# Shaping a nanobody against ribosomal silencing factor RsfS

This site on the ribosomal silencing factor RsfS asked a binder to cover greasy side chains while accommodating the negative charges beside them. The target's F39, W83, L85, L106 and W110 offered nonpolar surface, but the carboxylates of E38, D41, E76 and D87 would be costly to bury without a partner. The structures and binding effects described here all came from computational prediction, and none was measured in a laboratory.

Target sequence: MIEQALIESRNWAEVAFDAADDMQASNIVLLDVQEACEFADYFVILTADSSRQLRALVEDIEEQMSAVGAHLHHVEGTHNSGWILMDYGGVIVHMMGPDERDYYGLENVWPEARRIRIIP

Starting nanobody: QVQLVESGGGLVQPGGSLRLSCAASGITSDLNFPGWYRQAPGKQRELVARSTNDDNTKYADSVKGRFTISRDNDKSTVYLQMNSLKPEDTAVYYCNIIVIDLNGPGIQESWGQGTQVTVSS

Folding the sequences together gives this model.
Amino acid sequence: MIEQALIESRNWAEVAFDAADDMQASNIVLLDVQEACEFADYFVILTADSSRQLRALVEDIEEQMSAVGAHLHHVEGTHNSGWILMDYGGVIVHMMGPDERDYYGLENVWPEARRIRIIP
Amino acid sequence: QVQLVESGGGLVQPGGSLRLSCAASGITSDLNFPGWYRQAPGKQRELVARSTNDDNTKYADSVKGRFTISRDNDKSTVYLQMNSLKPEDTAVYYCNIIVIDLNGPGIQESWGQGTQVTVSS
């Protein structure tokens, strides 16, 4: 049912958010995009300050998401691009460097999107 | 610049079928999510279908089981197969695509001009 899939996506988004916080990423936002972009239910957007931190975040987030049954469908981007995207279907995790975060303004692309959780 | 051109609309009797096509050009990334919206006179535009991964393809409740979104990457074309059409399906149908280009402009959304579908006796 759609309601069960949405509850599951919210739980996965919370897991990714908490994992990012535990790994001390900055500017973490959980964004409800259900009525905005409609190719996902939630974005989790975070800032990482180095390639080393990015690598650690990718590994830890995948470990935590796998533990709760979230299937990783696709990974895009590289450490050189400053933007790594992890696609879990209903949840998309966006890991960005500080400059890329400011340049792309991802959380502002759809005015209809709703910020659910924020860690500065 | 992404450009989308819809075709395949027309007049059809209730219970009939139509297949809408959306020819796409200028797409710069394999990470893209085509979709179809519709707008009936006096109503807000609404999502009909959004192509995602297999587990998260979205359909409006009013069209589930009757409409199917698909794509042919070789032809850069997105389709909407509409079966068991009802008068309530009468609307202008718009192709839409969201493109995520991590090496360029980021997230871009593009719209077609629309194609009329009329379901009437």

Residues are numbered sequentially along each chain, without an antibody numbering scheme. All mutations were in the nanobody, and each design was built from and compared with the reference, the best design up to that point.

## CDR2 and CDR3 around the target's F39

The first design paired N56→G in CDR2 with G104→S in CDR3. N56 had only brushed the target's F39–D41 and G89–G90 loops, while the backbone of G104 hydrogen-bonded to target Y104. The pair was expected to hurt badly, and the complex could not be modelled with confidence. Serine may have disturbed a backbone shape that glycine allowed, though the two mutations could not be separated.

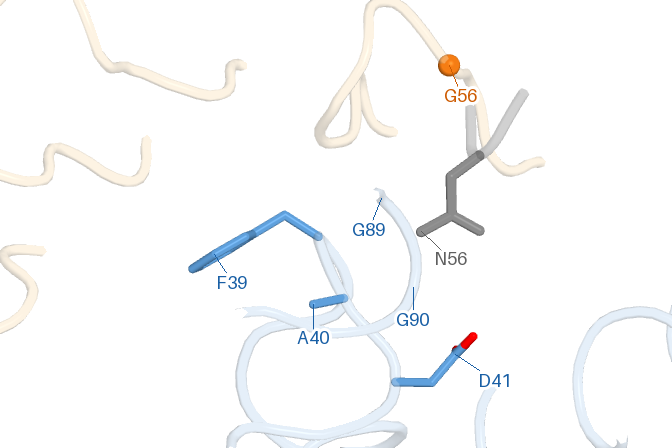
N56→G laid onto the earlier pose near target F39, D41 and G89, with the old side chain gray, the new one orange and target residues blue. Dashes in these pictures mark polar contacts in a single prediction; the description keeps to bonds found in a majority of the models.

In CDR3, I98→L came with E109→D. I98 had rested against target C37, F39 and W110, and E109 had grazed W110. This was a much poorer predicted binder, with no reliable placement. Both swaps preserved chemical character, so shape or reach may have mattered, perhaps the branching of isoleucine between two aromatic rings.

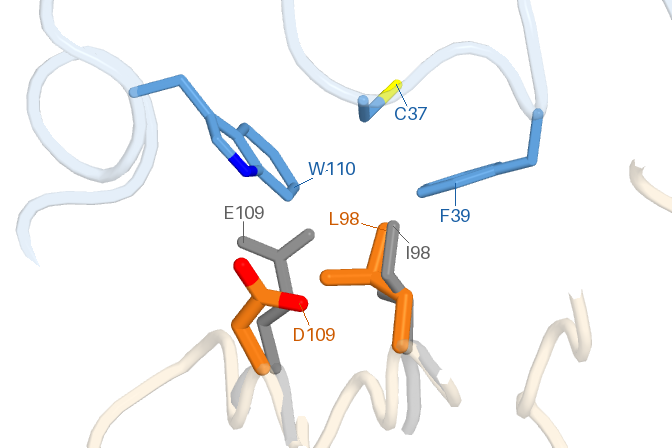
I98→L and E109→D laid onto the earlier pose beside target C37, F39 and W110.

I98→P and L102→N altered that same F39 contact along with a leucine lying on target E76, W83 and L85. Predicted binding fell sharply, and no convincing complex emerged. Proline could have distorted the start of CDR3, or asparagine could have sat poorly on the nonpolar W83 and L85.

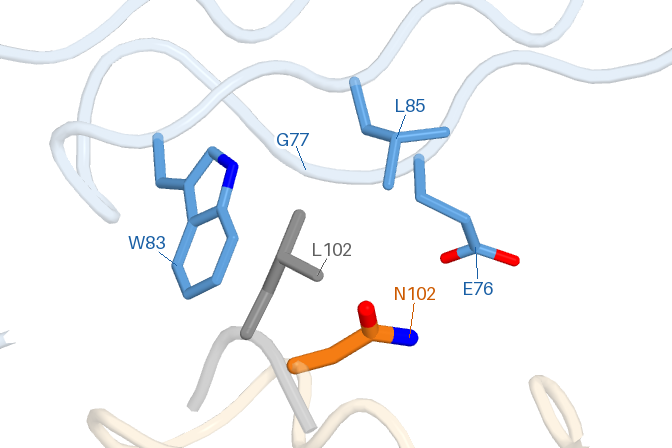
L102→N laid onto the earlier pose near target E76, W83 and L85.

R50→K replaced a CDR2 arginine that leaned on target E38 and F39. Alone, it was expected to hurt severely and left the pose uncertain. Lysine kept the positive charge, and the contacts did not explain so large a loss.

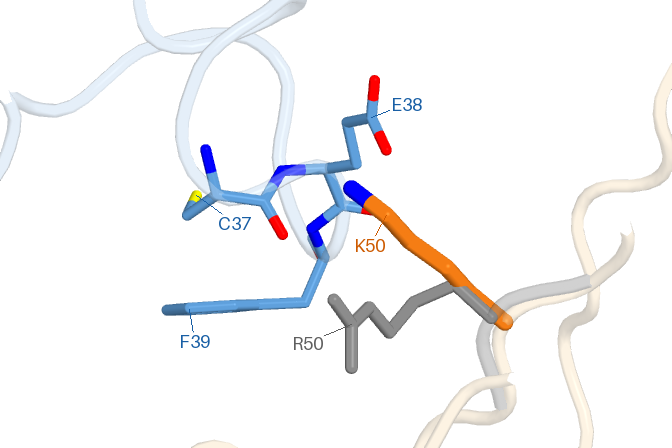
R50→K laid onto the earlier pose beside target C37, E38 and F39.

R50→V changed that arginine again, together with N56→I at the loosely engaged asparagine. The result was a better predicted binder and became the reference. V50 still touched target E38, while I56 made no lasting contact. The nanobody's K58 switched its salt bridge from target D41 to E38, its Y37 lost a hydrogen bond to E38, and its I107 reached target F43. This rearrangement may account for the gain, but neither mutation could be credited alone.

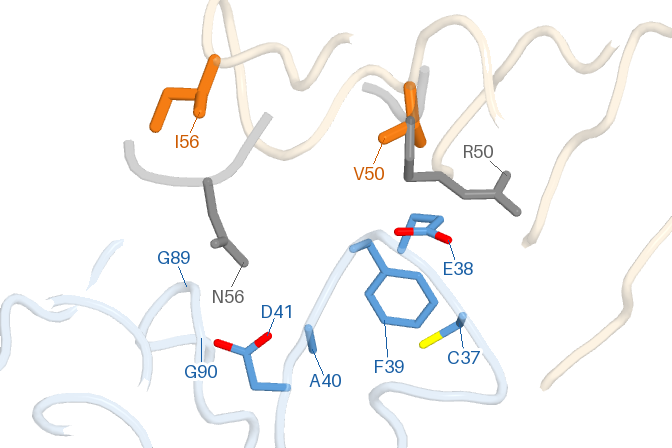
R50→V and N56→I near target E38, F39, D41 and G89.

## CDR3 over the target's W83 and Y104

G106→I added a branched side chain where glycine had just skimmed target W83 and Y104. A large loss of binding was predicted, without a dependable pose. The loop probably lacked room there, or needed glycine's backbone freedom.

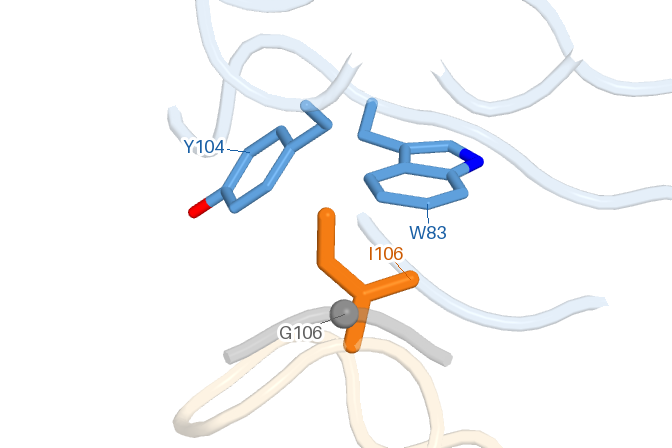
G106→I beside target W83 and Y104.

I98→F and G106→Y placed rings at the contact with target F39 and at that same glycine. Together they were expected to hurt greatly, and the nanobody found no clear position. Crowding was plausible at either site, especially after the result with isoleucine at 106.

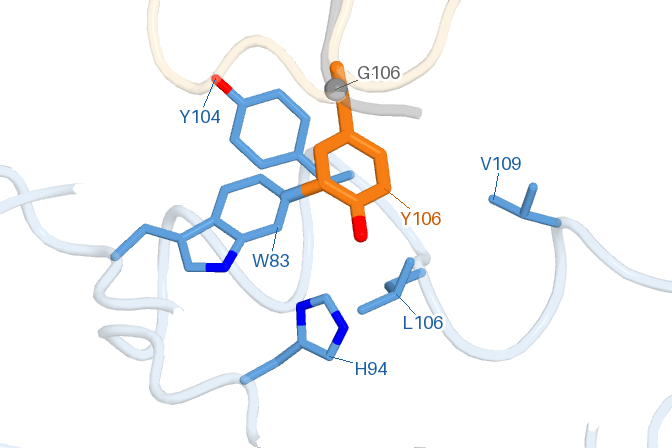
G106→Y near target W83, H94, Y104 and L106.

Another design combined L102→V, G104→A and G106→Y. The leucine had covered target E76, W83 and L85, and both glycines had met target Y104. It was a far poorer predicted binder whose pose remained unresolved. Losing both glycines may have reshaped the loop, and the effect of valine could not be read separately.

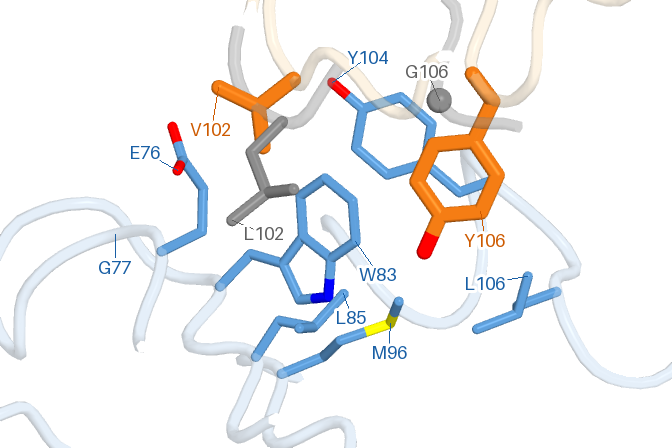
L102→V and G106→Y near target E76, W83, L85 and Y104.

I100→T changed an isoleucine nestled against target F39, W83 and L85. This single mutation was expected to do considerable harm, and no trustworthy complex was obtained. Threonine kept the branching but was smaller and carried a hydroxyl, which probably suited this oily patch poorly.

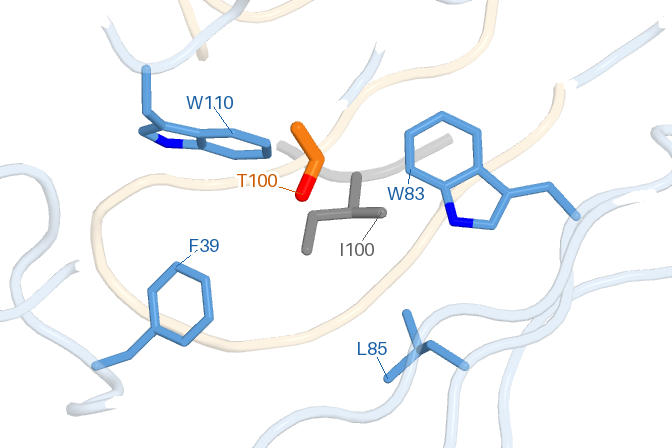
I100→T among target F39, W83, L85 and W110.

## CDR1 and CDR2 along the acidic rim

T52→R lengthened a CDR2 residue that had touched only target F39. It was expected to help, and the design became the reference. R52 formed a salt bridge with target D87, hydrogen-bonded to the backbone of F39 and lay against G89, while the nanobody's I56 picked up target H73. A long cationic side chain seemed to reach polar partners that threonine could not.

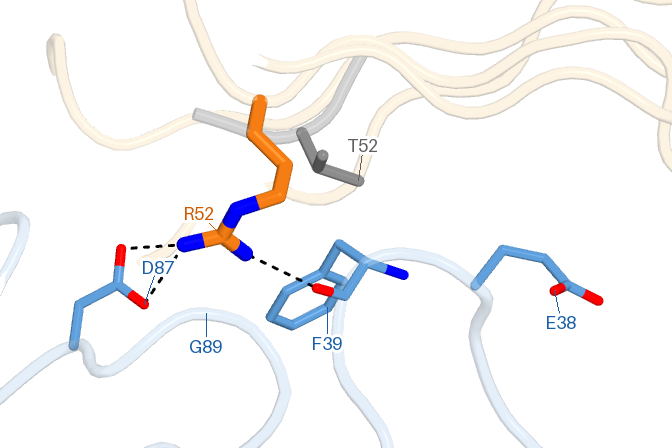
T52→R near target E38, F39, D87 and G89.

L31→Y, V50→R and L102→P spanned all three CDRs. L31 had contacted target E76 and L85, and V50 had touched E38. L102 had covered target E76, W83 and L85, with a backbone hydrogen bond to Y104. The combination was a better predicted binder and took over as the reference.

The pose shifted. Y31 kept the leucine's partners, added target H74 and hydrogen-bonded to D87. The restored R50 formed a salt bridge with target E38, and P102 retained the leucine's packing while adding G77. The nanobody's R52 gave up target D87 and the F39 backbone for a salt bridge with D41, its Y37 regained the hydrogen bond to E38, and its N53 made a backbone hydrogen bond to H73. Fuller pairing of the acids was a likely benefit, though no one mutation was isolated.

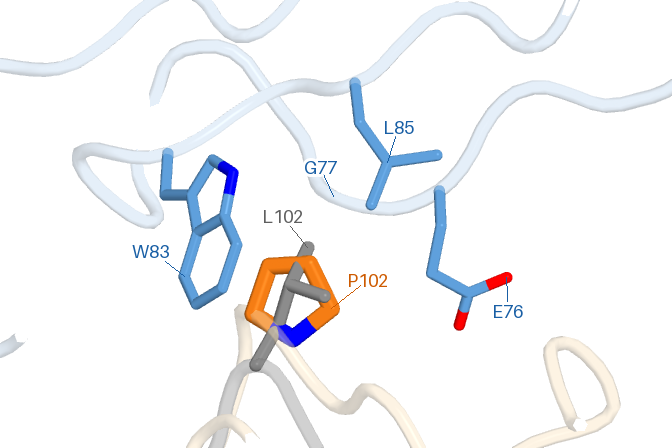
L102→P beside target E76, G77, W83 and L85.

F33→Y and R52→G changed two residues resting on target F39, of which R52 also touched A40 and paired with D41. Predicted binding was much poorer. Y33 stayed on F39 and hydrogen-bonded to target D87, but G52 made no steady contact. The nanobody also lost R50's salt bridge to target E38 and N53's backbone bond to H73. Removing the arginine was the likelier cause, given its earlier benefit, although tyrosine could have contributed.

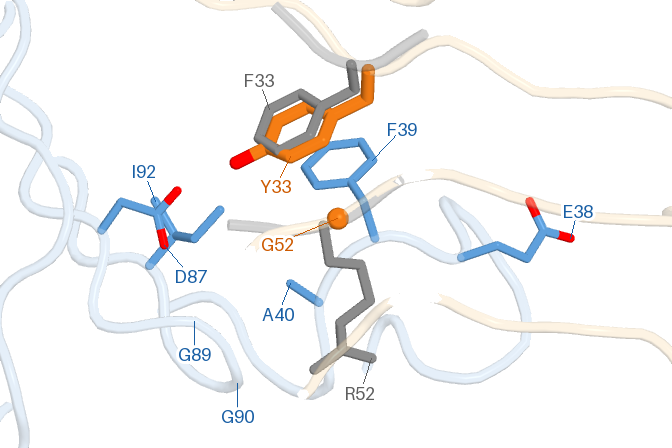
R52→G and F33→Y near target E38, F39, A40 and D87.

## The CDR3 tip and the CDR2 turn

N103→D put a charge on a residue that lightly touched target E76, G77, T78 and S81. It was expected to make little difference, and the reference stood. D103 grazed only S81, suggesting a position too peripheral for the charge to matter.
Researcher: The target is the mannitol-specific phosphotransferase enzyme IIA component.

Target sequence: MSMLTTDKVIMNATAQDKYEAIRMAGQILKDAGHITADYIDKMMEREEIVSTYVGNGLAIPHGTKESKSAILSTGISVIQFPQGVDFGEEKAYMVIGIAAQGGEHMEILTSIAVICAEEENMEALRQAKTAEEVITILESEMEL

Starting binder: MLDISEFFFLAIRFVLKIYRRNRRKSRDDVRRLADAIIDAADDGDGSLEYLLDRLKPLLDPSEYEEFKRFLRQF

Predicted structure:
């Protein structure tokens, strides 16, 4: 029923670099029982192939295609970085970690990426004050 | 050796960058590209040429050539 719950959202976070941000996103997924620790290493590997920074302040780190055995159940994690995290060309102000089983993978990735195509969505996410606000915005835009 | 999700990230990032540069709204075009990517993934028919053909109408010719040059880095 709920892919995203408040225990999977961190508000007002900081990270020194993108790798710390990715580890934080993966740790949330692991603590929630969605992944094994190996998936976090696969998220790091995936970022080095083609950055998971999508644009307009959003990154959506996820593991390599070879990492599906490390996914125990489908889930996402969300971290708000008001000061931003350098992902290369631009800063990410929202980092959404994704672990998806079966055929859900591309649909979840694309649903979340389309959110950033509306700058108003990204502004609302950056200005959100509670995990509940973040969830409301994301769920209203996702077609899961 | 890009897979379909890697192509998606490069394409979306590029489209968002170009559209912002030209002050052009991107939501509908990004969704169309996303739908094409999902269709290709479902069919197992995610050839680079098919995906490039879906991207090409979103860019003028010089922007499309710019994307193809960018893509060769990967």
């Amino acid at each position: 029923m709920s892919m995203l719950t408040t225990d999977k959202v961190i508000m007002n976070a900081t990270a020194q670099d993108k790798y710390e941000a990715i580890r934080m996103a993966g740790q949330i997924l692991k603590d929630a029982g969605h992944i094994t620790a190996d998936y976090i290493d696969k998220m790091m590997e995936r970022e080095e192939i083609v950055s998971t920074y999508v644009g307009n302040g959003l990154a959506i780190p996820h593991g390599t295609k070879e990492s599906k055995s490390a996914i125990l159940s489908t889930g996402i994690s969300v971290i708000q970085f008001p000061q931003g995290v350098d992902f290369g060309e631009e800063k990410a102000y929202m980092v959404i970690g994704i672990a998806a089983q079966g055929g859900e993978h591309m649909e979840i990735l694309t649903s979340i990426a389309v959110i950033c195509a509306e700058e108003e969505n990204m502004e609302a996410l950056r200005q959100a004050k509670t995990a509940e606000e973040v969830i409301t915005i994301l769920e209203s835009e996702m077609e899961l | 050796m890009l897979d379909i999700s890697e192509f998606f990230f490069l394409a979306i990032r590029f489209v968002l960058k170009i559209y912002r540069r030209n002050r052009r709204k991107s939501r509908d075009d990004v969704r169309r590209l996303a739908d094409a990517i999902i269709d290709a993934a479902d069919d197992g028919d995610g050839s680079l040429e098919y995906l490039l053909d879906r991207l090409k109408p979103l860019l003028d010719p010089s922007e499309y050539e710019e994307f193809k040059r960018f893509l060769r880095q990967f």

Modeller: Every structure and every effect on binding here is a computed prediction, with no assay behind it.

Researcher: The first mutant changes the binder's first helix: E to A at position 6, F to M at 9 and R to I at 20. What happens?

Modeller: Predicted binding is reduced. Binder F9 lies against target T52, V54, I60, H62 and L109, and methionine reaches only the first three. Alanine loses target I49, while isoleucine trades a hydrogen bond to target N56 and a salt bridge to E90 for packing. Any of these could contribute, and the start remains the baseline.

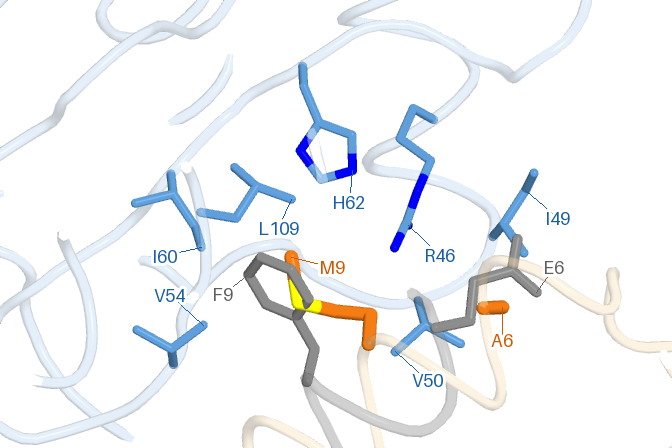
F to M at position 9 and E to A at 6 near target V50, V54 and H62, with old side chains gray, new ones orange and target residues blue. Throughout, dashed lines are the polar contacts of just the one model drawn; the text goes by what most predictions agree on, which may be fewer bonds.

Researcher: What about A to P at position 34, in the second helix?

_ _ _ _

» WORK REQUEST
Extract exactly the leading lines of the data, stopping at and including the line with "This site on".

» PROBLEM SOLUTION
# Shaping a nanobody against ribosomal silencing factor RsfS

This site on the ribosomal silencing factor RsfS asked a binder to cover greasy side chains while accommodating the negative charges beside them. The target's F39, W83, L85, L106 and W110 offered nonpolar surface, but the carboxylates of E38, D41, E76 and D87 would be costly to bury without a partner. The structures and binding effects described here all came from computational prediction, and none was measured in a laboratory.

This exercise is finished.